Section 483 of the Internal Revenue Code, before it was amended in 1984, provided that if the first installment of the price for a purchase was not due for more than six months, the purchaser could pretend that he had borrowed the amount of the installment from the seller and could compute — and when he finally paid the installment, deduct from his taxable income — the portion of the installment that represented'implicit interest on the “loan.” The method of calculating this implicit interest was extremely favorable to the taxpayer. The taxpayers in this case took such an interest deduction, but were assessed a deficiency on the ground that the sale had occurred when the first installment was due (and paid) rather than, as they had believed, more than six months earlier. The Tax Court agreed with the Internal Revenue Service. 63 T.C.M. (CCH) 2959, 1992 WL 95656 (1992).
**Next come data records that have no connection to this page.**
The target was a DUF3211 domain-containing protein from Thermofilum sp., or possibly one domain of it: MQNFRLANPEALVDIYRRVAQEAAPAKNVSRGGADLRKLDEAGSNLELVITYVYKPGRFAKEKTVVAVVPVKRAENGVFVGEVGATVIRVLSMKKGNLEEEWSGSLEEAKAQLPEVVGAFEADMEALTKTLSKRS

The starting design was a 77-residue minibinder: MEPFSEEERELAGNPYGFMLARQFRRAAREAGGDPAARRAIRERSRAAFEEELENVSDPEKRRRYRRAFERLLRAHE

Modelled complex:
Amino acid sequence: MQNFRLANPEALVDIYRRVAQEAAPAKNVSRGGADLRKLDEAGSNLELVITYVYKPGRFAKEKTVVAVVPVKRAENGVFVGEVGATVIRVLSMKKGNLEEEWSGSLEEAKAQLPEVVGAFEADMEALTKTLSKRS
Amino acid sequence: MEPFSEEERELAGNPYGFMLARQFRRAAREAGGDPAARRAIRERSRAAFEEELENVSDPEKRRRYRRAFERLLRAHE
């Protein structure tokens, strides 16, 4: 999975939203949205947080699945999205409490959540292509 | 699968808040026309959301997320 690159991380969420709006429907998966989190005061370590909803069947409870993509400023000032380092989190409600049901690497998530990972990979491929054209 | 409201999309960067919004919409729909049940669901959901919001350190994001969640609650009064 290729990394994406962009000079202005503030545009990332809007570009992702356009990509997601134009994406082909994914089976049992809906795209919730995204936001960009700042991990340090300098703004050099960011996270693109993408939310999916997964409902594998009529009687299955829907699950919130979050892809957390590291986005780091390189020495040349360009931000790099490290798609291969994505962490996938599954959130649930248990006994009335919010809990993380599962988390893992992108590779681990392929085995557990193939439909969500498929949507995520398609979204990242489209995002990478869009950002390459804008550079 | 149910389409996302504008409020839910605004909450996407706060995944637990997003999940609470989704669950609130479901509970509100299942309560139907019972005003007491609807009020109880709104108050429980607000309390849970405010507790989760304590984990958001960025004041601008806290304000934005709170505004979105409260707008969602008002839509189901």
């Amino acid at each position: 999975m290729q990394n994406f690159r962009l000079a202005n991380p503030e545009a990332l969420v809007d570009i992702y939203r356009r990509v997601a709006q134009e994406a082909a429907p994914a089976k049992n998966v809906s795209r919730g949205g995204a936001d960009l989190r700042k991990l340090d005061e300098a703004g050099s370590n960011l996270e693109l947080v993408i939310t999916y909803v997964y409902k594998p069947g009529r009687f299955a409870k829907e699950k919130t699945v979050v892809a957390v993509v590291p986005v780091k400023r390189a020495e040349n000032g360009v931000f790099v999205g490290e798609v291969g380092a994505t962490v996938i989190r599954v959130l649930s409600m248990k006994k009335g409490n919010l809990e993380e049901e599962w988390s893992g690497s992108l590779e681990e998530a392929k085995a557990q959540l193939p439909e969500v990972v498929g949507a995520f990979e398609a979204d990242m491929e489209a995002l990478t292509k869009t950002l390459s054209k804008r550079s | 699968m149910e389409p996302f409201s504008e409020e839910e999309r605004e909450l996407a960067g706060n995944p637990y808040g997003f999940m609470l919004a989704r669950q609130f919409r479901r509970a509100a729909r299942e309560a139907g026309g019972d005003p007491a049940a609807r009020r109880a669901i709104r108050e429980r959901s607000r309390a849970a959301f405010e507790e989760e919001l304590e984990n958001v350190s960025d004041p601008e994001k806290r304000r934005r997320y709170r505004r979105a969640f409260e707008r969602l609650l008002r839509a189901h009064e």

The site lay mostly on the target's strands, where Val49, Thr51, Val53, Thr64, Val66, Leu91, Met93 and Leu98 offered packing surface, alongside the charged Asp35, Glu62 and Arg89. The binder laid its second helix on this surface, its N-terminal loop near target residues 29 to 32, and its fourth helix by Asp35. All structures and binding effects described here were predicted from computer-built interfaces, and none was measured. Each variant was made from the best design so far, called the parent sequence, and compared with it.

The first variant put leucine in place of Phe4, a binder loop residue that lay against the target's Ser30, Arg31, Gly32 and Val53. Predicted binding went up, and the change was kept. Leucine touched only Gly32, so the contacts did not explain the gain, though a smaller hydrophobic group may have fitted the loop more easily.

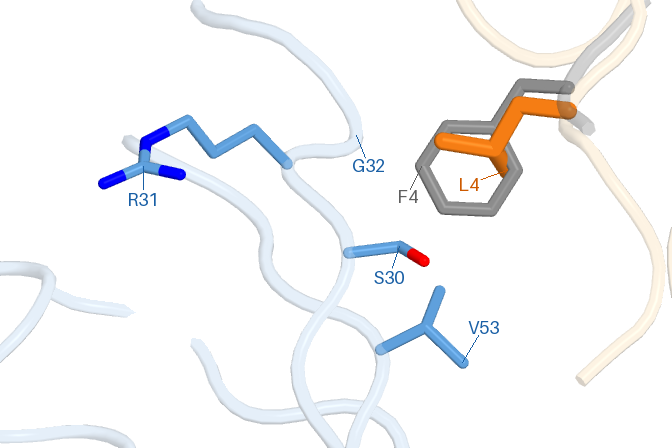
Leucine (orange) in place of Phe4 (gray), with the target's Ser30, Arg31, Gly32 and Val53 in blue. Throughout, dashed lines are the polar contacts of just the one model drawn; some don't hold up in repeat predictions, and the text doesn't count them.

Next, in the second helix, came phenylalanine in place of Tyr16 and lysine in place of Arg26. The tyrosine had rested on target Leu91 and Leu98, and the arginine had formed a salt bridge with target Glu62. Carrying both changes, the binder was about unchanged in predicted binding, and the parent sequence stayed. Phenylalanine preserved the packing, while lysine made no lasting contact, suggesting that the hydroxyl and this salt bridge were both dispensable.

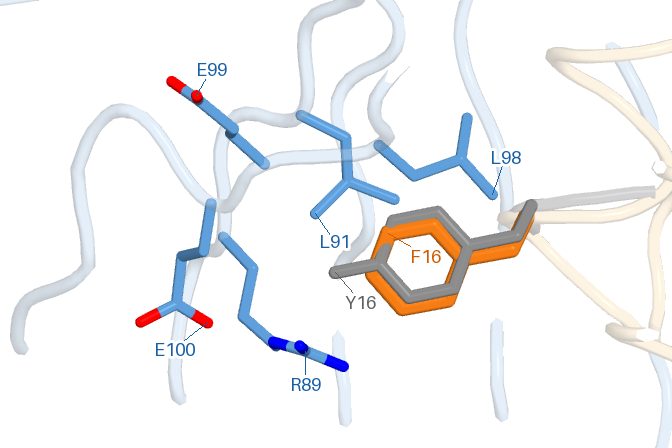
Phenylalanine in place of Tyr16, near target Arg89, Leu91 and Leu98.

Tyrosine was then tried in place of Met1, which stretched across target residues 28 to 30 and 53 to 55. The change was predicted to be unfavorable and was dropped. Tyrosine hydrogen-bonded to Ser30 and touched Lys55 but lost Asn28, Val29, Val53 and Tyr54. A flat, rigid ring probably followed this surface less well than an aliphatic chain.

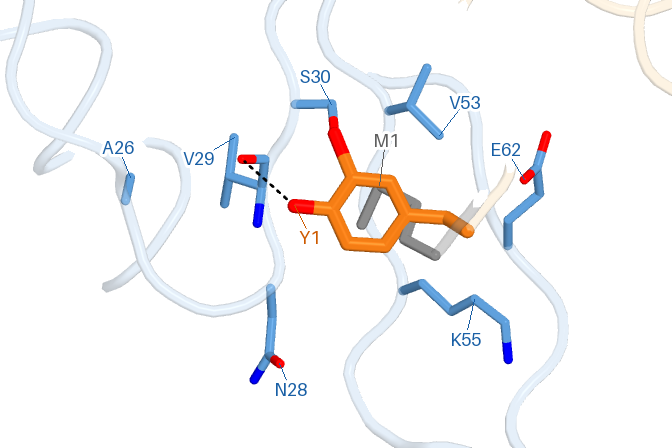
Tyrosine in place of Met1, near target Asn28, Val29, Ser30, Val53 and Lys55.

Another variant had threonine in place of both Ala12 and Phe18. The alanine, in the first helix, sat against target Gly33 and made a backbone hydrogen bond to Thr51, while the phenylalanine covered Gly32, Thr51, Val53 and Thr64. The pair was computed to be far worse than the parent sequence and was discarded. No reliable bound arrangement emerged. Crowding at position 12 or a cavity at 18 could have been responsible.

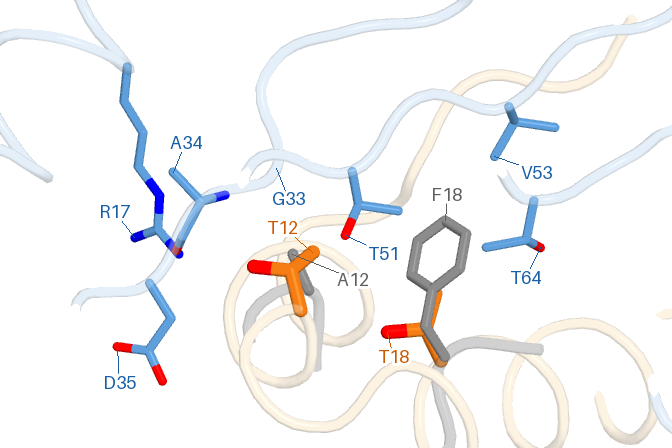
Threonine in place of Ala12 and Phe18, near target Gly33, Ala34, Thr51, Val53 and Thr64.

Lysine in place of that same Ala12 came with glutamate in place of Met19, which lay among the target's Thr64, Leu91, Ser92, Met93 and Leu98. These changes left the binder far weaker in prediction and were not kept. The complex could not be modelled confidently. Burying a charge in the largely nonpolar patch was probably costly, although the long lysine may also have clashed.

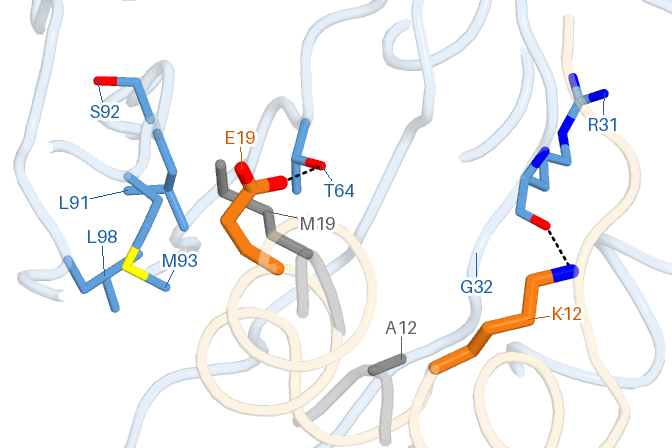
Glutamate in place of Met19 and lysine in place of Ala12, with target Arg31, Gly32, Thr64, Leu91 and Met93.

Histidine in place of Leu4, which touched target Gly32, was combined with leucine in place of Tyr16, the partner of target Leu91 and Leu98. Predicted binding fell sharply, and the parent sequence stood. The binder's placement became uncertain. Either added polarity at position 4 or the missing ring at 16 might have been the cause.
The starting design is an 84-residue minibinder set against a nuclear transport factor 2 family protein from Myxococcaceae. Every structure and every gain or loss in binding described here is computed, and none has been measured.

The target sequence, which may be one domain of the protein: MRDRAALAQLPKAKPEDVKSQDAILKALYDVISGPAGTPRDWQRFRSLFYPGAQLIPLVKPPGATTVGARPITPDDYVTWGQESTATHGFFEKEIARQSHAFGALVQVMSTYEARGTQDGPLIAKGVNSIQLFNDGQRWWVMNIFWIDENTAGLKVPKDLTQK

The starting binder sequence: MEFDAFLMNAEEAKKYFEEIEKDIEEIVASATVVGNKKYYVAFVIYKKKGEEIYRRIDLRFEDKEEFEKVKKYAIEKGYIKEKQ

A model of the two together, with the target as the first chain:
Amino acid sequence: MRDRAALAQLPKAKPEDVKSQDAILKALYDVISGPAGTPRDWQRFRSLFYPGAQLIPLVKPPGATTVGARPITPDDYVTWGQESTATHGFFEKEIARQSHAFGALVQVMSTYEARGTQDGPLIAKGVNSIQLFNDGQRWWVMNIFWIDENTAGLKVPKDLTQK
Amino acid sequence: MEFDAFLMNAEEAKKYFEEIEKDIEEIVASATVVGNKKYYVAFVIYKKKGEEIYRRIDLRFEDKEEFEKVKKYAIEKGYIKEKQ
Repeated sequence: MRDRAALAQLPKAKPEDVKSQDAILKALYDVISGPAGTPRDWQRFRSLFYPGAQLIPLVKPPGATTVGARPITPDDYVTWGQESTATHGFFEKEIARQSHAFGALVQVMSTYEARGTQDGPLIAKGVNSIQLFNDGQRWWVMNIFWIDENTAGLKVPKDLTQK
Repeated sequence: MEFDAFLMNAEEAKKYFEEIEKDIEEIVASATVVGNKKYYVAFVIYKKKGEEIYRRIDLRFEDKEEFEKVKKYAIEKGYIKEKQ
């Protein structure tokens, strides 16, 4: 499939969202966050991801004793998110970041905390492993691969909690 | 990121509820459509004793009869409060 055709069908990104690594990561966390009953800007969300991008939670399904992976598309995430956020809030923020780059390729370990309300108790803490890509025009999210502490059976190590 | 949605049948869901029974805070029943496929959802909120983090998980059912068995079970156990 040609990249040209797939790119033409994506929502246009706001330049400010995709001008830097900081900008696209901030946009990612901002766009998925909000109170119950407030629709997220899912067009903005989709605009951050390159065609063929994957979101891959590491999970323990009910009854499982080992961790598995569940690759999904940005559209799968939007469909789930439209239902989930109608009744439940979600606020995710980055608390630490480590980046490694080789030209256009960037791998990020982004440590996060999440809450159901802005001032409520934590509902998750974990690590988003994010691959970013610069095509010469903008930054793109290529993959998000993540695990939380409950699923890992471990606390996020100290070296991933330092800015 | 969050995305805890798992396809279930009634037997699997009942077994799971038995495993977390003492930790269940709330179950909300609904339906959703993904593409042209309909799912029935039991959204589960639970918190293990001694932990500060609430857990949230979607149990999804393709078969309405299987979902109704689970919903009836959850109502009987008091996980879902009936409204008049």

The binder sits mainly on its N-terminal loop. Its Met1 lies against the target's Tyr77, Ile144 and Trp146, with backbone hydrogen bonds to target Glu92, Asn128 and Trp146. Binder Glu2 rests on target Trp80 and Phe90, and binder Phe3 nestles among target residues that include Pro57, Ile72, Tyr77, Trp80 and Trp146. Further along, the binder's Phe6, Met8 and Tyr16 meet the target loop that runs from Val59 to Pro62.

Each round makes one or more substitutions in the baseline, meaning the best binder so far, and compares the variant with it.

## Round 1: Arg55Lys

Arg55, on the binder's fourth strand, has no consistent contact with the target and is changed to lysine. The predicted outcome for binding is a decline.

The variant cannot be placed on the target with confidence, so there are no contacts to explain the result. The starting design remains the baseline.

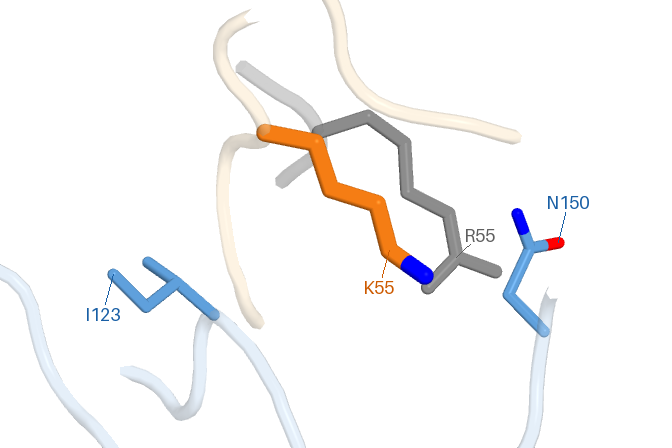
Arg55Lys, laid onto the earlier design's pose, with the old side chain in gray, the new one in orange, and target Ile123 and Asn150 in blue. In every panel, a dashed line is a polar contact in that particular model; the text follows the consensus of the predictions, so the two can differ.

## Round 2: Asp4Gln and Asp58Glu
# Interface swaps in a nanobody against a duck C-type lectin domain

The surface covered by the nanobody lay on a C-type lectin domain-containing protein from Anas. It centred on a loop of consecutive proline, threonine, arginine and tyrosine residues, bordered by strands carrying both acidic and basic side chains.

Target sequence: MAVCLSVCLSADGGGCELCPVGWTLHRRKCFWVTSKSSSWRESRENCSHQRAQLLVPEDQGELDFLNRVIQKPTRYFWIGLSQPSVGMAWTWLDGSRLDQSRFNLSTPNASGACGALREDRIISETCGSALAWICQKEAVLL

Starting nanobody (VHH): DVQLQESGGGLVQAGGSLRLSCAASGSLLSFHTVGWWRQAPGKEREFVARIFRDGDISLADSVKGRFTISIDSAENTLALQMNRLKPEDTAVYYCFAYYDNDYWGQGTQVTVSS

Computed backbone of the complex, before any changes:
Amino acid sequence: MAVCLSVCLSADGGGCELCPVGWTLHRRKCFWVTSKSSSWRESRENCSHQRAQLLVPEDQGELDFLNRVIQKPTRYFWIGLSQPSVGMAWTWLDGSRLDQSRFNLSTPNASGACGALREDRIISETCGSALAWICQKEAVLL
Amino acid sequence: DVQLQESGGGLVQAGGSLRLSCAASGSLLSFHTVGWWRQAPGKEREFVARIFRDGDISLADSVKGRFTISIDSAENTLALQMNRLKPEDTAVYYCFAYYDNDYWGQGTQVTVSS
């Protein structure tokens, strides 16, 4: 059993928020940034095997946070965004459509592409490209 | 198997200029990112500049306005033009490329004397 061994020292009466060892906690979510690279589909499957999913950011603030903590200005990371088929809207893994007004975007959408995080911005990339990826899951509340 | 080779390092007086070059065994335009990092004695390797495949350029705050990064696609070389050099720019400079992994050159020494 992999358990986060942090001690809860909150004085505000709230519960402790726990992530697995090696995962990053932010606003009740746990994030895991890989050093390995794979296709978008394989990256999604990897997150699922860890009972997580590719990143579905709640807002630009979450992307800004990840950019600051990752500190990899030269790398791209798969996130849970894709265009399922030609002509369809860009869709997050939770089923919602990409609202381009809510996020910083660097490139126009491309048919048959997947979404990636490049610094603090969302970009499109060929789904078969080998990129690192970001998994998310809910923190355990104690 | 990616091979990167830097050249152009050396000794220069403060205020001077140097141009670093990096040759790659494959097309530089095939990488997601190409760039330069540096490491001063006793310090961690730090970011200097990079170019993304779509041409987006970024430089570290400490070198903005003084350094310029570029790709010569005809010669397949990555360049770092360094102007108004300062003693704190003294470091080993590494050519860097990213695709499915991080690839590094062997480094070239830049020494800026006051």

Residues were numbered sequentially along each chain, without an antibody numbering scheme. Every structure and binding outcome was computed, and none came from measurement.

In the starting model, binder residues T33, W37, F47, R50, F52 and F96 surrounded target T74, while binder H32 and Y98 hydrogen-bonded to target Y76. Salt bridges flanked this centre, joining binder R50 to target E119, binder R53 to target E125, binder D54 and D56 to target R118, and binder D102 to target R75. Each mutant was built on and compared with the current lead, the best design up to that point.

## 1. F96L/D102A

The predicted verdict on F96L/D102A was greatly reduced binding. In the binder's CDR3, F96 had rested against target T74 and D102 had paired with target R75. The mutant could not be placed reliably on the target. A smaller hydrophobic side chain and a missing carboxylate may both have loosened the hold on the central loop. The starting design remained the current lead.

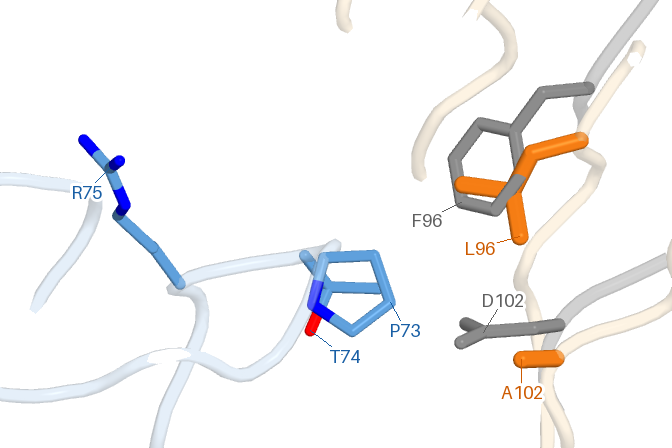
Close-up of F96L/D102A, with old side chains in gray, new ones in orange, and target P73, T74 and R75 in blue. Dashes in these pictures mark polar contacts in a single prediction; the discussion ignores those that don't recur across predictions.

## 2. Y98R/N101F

The taxpayers argue that the Tax Court was precluded by either the doctrine of res judicata or (somewhat more plausibly) the doctrine of law of the case from disallowing the deduction. The case had initially been assigned to a judge of the Tax Court, who granted partial summary judgment for the taxpayers, 94 T.C. 464, 1990 WL 29267 (1990), implicitly (the taxpayers argue) resolving the main issue in this case — the applicability of section 483 — -in their favor. The case was later reassigned to another judge, who reached the opposite conclusion. If the same judge had handled the case throughout, the law of the case doctrine would not have prevented him from reversing himself, Johnson v. Burken, 930 F.2d 1202, 1207 (7th Cir.1991); Peterson v. Lindner, 765 F.2d 698, 704 (7th Cir.1985); Dictograph Products Co. v. Sonotone Corp., 230 F.2d 131, 134 (2d Cir.1956) (L. Hand, J.), unless the time for reconsideration had expired. Johnson v. Burken, supra, 930 F.2d at 1207. This is an important qualification, though inapplicable here. If a final judgment had been entered, the ease appealed, the judgment reversed, and the case remanded, the trial judge would be required to adhere on remand to the rulings that he had made before the case was first appealed, provided of course that they had not been set aside by the appellate court. Williamsburg Wax Museum, Inc. v. Historic Figures, Inc., 810 F.2d 243, 250 (D.C.Cir.1987); cf. General Tire & Rubber Co. v. Firestone Tire & Rubber Co., 489 F.2d 1105, 1124 (6th Cir.1973); Dillard v. Chesapeake & Ohio Ry., 136 F.Supp. 689, 691 (S.D.W.Va.1955). Even more clearly would he be required — this is the most elementary application of the doctrine of law of the case — to comply with the rulings of the appellate .court. Johnson v. Burken, supra, 930 F.2d at 1207.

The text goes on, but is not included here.